ASSIGNED TASK: Below are some records. Print all of them exactly as they appear.

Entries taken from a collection
*** Begin section ***

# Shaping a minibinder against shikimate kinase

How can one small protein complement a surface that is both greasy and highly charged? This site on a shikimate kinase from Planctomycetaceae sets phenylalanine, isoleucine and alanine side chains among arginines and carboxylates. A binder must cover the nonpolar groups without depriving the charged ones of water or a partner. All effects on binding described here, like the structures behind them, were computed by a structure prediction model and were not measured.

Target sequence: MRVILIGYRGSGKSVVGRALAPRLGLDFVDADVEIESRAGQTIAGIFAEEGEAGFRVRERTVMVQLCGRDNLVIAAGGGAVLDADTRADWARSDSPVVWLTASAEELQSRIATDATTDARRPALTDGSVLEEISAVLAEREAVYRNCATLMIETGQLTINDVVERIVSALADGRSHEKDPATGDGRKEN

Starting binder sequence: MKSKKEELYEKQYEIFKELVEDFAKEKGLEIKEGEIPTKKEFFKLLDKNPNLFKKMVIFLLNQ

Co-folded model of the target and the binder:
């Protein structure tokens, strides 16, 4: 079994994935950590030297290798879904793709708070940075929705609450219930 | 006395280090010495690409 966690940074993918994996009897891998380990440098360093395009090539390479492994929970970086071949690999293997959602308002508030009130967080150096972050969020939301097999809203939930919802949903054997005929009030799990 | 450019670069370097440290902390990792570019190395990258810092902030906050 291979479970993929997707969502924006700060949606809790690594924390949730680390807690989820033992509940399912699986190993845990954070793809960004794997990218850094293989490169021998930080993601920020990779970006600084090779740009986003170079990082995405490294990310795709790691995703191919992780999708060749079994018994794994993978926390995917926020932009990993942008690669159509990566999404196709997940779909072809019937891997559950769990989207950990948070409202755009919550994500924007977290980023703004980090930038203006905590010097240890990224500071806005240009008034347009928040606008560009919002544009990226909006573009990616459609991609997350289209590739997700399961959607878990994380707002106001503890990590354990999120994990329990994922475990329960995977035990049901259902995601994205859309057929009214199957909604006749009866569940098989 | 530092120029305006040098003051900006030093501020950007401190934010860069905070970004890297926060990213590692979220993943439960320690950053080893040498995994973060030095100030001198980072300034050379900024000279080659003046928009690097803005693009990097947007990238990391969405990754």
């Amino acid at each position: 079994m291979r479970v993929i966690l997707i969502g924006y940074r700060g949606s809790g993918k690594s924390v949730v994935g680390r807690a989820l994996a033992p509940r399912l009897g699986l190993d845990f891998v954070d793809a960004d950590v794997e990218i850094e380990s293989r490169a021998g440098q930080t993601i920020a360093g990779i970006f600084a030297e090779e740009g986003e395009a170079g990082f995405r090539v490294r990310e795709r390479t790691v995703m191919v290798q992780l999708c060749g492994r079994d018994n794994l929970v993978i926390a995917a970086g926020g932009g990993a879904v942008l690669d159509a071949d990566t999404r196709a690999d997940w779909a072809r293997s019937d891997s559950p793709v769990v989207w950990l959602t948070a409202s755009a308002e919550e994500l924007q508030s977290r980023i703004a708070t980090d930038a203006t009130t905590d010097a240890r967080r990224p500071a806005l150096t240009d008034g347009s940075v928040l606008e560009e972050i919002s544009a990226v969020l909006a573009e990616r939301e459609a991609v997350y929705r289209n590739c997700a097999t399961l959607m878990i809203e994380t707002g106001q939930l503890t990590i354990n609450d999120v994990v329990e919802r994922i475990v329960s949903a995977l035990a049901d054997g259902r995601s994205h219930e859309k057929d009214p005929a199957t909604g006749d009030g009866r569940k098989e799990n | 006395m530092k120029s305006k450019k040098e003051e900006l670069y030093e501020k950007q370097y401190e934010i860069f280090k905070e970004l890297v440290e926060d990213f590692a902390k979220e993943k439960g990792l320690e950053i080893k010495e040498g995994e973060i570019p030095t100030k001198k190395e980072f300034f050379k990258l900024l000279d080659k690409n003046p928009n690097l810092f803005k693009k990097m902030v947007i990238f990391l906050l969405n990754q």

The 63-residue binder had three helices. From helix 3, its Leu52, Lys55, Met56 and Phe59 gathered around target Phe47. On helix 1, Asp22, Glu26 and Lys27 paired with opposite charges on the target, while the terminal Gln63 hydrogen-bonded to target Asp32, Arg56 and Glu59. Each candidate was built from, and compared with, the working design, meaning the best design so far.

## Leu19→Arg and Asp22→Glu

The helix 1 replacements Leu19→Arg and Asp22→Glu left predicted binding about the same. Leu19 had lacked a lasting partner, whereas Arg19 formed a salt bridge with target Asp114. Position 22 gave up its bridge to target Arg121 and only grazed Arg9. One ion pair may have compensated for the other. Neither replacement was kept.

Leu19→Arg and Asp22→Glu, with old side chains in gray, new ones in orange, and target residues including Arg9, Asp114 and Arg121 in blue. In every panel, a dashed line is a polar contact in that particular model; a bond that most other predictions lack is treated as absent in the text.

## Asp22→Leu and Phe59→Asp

*** End section ***

RESPONSE BELOW:
# Shaping a minibinder against shikimate kinase

How can one small protein complement a surface that is both greasy and highly charged? This site on a shikimate kinase from Planctomycetaceae sets phenylalanine, isoleucine and alanine side chains among arginines and carboxylates. A binder must cover the nonpolar groups without depriving the charged ones of water or a partner. All effects on binding described here, like the structures behind them, were computed by a structure prediction model and were not measured.

Target sequence: MRVILIGYRGSGKSVVGRALAPRLGLDFVDADVEIESRAGQTIAGIFAEEGEAGFRVRERTVMVQLCGRDNLVIAAGGGAVLDADTRADWARSDSPVVWLTASAEELQSRIATDATTDARRPALTDGSVLEEISAVLAEREAVYRNCATLMIETGQLTINDVVERIVSALADGRSHEKDPATGDGRKEN

Starting binder sequence: MKSKKEELYEKQYEIFKELVEDFAKEKGLEIKEGEIPTKKEFFKLLDKNPNLFKKMVIFLLNQ

Co-folded model of the target and the binder:
């Protein structure tokens, strides 16, 4: 079994994935950590030297290798879904793709708070940075929705609450219930 | 006395280090010495690409 966690940074993918994996009897891998380990440098360093395009090539390479492994929970970086071949690999293997959602308002508030009130967080150096972050969020939301097999809203939930919802949903054997005929009030799990 | 450019670069370097440290902390990792570019190395990258810092902030906050 291979479970993929997707969502924006700060949606809790690594924390949730680390807690989820033992509940399912699986190993845990954070793809960004794997990218850094293989490169021998930080993601920020990779970006600084090779740009986003170079990082995405490294990310795709790691995703191919992780999708060749079994018994794994993978926390995917926020932009990993942008690669159509990566999404196709997940779909072809019937891997559950769990989207950990948070409202755009919550994500924007977290980023703004980090930038203006905590010097240890990224500071806005240009008034347009928040606008560009919002544009990226909006573009990616459609991609997350289209590739997700399961959607878990994380707002106001503890990590354990999120994990329990994922475990329960995977035990049901259902995601994205859309057929009214199957909604006749009866569940098989 | 530092120029305006040098003051900006030093501020950007401190934010860069905070970004890297926060990213590692979220993943439960320690950053080893040498995994973060030095100030001198980072300034050379900024000279080659003046928009690097803005693009990097947007990238990391969405990754």
């Amino acid at each position: 079994m291979r479970v993929i966690l997707i969502g924006y940074r700060g949606s809790g993918k690594s924390v949730v994935g680390r807690a989820l994996a033992p509940r399912l009897g699986l190993d845990f891998v954070d793809a960004d950590v794997e990218i850094e380990s293989r490169a021998g440098q930080t993601i920020a360093g990779i970006f600084a030297e090779e740009g986003e395009a170079g990082f995405r090539v490294r990310e795709r390479t790691v995703m191919v290798q992780l999708c060749g492994r079994d018994n794994l929970v993978i926390a995917a970086g926020g932009g990993a879904v942008l690669d159509a071949d990566t999404r196709a690999d997940w779909a072809r293997s019937d891997s559950p793709v769990v989207w950990l959602t948070a409202s755009a308002e919550e994500l924007q508030s977290r980023i703004a708070t980090d930038a203006t009130t905590d010097a240890r967080r990224p500071a806005l150096t240009d008034g347009s940075v928040l606008e560009e972050i919002s544009a990226v969020l909006a573009e990616r939301e459609a991609v997350y929705r289209n590739c997700a097999t399961l959607m878990i809203e994380t707002g106001q939930l503890t990590i354990n609450d999120v994990v329990e919802r994922i475990v329960s949903a995977l035990a049901d054997g259902r995601s994205h219930e859309k057929d009214p005929a199957t909604g006749d009030g009866r569940k098989e799990n | 006395m530092k120029s305006k450019k040098e003051e900006l670069y030093e501020k950007q370097y401190e934010i860069f280090k905070e970004l890297v440290e926060d990213f590692a902390k979220e993943k439960g990792l320690e950053i080893k010495e040498g995994e973060i570019p030095t100030k001198k190395e980072f300034f050379k990258l900024l000279d080659k690409n003046p928009n690097l810092f803005k693009k990097m902030v947007i990238f990391l906050l969405n990754q």

The 63-residue binder had three helices. From helix 3, its Leu52, Lys55, Met56 and Phe59 gathered around target Phe47. On helix 1, Asp22, Glu26 and Lys27 paired with opposite charges on the target, while the terminal Gln63 hydrogen-bonded to target Asp32, Arg56 and Glu59. Each candidate was built from, and compared with, the working design, meaning the best design so far.

## Leu19→Arg and Asp22→Glu

The helix 1 replacements Leu19→Arg and Asp22→Glu left predicted binding about the same. Leu19 had lacked a lasting partner, whereas Arg19 formed a salt bridge with target Asp114. Position 22 gave up its bridge to target Arg121 and only grazed Arg9. One ion pair may have compensated for the other. Neither replacement was kept.

Leu19→Arg and Asp22→Glu, with old side chains in gray, new ones in orange, and target residues including Arg9, Asp114 and Arg121 in blue. In every panel, a dashed line is a polar contact in that particular model; a bond that most other predictions lack is treated as absent in the text.

## Asp22→Leu and Phe59→Asp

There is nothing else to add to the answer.